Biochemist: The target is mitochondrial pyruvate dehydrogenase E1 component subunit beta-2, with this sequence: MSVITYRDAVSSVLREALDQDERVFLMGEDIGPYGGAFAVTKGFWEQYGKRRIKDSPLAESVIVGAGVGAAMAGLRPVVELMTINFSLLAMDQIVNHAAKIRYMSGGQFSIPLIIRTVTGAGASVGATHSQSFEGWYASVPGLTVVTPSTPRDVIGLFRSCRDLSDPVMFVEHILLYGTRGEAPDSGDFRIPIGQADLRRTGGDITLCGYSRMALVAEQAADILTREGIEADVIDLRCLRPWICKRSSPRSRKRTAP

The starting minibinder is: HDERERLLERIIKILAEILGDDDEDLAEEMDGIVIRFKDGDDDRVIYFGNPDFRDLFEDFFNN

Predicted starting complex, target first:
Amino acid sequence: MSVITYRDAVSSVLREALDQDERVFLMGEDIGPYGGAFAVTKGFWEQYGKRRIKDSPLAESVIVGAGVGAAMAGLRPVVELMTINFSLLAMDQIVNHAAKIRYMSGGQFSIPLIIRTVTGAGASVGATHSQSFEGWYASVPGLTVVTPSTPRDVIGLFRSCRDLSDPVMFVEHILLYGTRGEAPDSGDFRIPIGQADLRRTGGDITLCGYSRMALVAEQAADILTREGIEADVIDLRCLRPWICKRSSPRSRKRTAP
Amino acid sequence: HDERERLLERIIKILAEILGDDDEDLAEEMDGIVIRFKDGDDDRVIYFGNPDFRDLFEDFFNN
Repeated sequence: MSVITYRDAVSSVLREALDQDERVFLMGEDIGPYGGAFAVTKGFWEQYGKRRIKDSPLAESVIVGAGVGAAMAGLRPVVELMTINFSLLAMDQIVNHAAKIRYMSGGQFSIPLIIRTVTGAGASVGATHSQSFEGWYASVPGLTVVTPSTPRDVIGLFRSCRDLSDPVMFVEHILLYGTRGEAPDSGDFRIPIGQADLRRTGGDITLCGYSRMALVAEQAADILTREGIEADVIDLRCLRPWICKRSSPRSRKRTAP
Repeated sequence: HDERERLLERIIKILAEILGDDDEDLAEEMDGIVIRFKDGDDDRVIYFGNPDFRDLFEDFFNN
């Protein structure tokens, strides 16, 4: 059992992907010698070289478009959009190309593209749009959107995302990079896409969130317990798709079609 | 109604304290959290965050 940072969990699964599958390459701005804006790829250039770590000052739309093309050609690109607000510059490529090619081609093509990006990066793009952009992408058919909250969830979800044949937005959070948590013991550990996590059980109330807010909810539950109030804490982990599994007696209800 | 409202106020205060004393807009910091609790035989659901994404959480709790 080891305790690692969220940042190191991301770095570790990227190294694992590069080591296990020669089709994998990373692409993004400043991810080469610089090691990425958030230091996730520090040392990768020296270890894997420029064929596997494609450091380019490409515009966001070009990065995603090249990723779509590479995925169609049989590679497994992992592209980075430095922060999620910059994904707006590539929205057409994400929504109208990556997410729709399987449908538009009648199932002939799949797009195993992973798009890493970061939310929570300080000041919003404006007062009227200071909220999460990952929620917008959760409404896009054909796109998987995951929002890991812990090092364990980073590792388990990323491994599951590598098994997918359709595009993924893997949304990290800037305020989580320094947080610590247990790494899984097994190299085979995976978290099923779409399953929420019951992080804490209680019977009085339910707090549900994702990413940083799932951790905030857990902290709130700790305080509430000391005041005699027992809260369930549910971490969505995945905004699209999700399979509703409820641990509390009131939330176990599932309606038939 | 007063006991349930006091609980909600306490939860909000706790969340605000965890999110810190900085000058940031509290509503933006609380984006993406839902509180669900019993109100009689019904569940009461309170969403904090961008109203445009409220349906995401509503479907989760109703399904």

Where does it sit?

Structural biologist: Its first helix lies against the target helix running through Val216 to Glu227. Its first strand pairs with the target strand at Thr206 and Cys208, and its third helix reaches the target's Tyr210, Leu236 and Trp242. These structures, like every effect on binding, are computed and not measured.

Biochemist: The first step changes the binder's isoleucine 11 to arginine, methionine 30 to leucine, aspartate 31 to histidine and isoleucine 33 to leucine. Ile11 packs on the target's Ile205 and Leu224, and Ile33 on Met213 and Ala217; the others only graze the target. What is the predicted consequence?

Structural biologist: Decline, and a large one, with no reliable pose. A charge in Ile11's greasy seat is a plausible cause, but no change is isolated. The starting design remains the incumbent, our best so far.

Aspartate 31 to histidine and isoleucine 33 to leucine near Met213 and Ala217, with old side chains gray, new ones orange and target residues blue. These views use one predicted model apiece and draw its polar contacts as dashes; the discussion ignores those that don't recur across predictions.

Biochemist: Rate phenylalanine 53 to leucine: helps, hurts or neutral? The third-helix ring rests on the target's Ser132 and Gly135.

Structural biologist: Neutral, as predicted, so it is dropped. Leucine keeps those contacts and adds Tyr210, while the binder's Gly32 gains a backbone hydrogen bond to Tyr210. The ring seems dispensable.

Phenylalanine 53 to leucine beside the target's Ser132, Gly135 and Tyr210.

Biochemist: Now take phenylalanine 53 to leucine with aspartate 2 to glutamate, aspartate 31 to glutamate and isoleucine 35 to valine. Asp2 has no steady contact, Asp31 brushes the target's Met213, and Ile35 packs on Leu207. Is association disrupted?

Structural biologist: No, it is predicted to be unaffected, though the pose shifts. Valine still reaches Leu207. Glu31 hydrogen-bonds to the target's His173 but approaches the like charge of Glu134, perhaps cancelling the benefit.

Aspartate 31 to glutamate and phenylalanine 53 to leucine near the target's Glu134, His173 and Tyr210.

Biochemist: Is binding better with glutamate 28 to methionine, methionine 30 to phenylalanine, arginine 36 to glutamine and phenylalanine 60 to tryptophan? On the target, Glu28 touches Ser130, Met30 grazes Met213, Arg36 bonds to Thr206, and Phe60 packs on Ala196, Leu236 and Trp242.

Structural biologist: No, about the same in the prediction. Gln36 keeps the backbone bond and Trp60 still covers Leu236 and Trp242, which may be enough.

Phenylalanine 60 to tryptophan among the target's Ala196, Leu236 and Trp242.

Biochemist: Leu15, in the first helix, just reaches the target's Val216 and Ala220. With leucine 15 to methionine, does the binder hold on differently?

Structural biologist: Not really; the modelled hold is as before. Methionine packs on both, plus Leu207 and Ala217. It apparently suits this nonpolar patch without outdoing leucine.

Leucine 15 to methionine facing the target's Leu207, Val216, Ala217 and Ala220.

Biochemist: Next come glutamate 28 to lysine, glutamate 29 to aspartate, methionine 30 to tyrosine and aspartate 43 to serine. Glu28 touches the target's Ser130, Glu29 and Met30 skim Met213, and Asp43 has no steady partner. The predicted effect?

[What is being asked] A word-for-word restatement of every record above is expected.

[Exercise solution]
Biochemist: The target is mitochondrial pyruvate dehydrogenase E1 component subunit beta-2, with this sequence: MSVITYRDAVSSVLREALDQDERVFLMGEDIGPYGGAFAVTKGFWEQYGKRRIKDSPLAESVIVGAGVGAAMAGLRPVVELMTINFSLLAMDQIVNHAAKIRYMSGGQFSIPLIIRTVTGAGASVGATHSQSFEGWYASVPGLTVVTPSTPRDVIGLFRSCRDLSDPVMFVEHILLYGTRGEAPDSGDFRIPIGQADLRRTGGDITLCGYSRMALVAEQAADILTREGIEADVIDLRCLRPWICKRSSPRSRKRTAP

The starting minibinder is: HDERERLLERIIKILAEILGDDDEDLAEEMDGIVIRFKDGDDDRVIYFGNPDFRDLFEDFFNN

Predicted starting complex, target first:
Amino acid sequence: MSVITYRDAVSSVLREALDQDERVFLMGEDIGPYGGAFAVTKGFWEQYGKRRIKDSPLAESVIVGAGVGAAMAGLRPVVELMTINFSLLAMDQIVNHAAKIRYMSGGQFSIPLIIRTVTGAGASVGATHSQSFEGWYASVPGLTVVTPSTPRDVIGLFRSCRDLSDPVMFVEHILLYGTRGEAPDSGDFRIPIGQADLRRTGGDITLCGYSRMALVAEQAADILTREGIEADVIDLRCLRPWICKRSSPRSRKRTAP
Amino acid sequence: HDERERLLERIIKILAEILGDDDEDLAEEMDGIVIRFKDGDDDRVIYFGNPDFRDLFEDFFNN
Repeated sequence: MSVITYRDAVSSVLREALDQDERVFLMGEDIGPYGGAFAVTKGFWEQYGKRRIKDSPLAESVIVGAGVGAAMAGLRPVVELMTINFSLLAMDQIVNHAAKIRYMSGGQFSIPLIIRTVTGAGASVGATHSQSFEGWYASVPGLTVVTPSTPRDVIGLFRSCRDLSDPVMFVEHILLYGTRGEAPDSGDFRIPIGQADLRRTGGDITLCGYSRMALVAEQAADILTREGIEADVIDLRCLRPWICKRSSPRSRKRTAP
Repeated sequence: HDERERLLERIIKILAEILGDDDEDLAEEMDGIVIRFKDGDDDRVIYFGNPDFRDLFEDFFNN
């Protein structure tokens, strides 16, 4: 059992992907010698070289478009959009190309593209749009959107995302990079896409969130317990798709079609 | 109604304290959290965050 940072969990699964599958390459701005804006790829250039770590000052739309093309050609690109607000510059490529090619081609093509990006990066793009952009992408058919909250969830979800044949937005959070948590013991550990996590059980109330807010909810539950109030804490982990599994007696209800 | 409202106020205060004393807009910091609790035989659901994404959480709790 080891305790690692969220940042190191991301770095570790990227190294694992590069080591296990020669089709994998990373692409993004400043991810080469610089090691990425958030230091996730520090040392990768020296270890894997420029064929596997494609450091380019490409515009966001070009990065995603090249990723779509590479995925169609049989590679497994992992592209980075430095922060999620910059994904707006590539929205057409994400929504109208990556997410729709399987449908538009009648199932002939799949797009195993992973798009890493970061939310929570300080000041919003404006007062009227200071909220999460990952929620917008959760409404896009054909796109998987995951929002890991812990090092364990980073590792388990990323491994599951590598098994997918359709595009993924893997949304990290800037305020989580320094947080610590247990790494899984097994190299085979995976978290099923779409399953929420019951992080804490209680019977009085339910707090549900994702990413940083799932951790905030857990902290709130700790305080509430000391005041005699027992809260369930549910971490969505995945905004699209999700399979509703409820641990509390009131939330176990599932309606038939 | 007063006991349930006091609980909600306490939860909000706790969340605000965890999110810190900085000058940031509290509503933006609380984006993406839902509180669900019993109100009689019904569940009461309170969403904090961008109203445009409220349906995401509503479907989760109703399904």

Where does it sit?

Structural biologist: Its first helix lies against the target helix running through Val216 to Glu227. Its first strand pairs with the target strand at Thr206 and Cys208, and its third helix reaches the target's Tyr210, Leu236 and Trp242. These structures, like every effect on binding, are computed and not measured.

Biochemist: The first step changes the binder's isoleucine 11 to arginine, methionine 30 to leucine, aspartate 31 to histidine and isoleucine 33 to leucine. Ile11 packs on the target's Ile205 and Leu224, and Ile33 on Met213 and Ala217; the others only graze the target. What is the predicted consequence?

Structural biologist: Decline, and a large one, with no reliable pose. A charge in Ile11's greasy seat is a plausible cause, but no change is isolated. The starting design remains the incumbent, our best so far.

Aspartate 31 to histidine and isoleucine 33 to leucine near Met213 and Ala217, with old side chains gray, new ones orange and target residues blue. These views use one predicted model apiece and draw its polar contacts as dashes; the discussion ignores those that don't recur across predictions.

Biochemist: Rate phenylalanine 53 to leucine: helps, hurts or neutral? The third-helix ring rests on the target's Ser132 and Gly135.

Structural biologist: Neutral, as predicted, so it is dropped. Leucine keeps those contacts and adds Tyr210, while the binder's Gly32 gains a backbone hydrogen bond to Tyr210. The ring seems dispensable.

Phenylalanine 53 to leucine beside the target's Ser132, Gly135 and Tyr210.

Biochemist: Now take phenylalanine 53 to leucine with aspartate 2 to glutamate, aspartate 31 to glutamate and isoleucine 35 to valine. Asp2 has no steady contact, Asp31 brushes the target's Met213, and Ile35 packs on Leu207. Is association disrupted?

Structural biologist: No, it is predicted to be unaffected, though the pose shifts. Valine still reaches Leu207. Glu31 hydrogen-bonds to the target's His173 but approaches the like charge of Glu134, perhaps cancelling the benefit.

Aspartate 31 to glutamate and phenylalanine 53 to leucine near the target's Glu134, His173 and Tyr210.

Biochemist: Is binding better with glutamate 28 to methionine, methionine 30 to phenylalanine, arginine 36 to glutamine and phenylalanine 60 to tryptophan? On the target, Glu28 touches Ser130, Met30 grazes Met213, Arg36 bonds to Thr206, and Phe60 packs on Ala196, Leu236 and Trp242.

Structural biologist: No, about the same in the prediction. Gln36 keeps the backbone bond and Trp60 still covers Leu236 and Trp242, which may be enough.

Phenylalanine 60 to tryptophan among the target's Ala196, Leu236 and Trp242.

Biochemist: Leu15, in the first helix, just reaches the target's Val216 and Ala220. With leucine 15 to methionine, does the binder hold on differently?

Structural biologist: Not really; the modelled hold is as before. Methionine packs on both, plus Leu207 and Ala217. It apparently suits this nonpolar patch without outdoing leucine.

Leucine 15 to methionine facing the target's Leu207, Val216, Ala217 and Ala220.

Biochemist: Next come glutamate 28 to lysine, glutamate 29 to aspartate, methionine 30 to tyrosine and aspartate 43 to serine. Glu28 touches the target's Ser130, Glu29 and Met30 skim Met213, and Asp43 has no steady partner. The predicted effect?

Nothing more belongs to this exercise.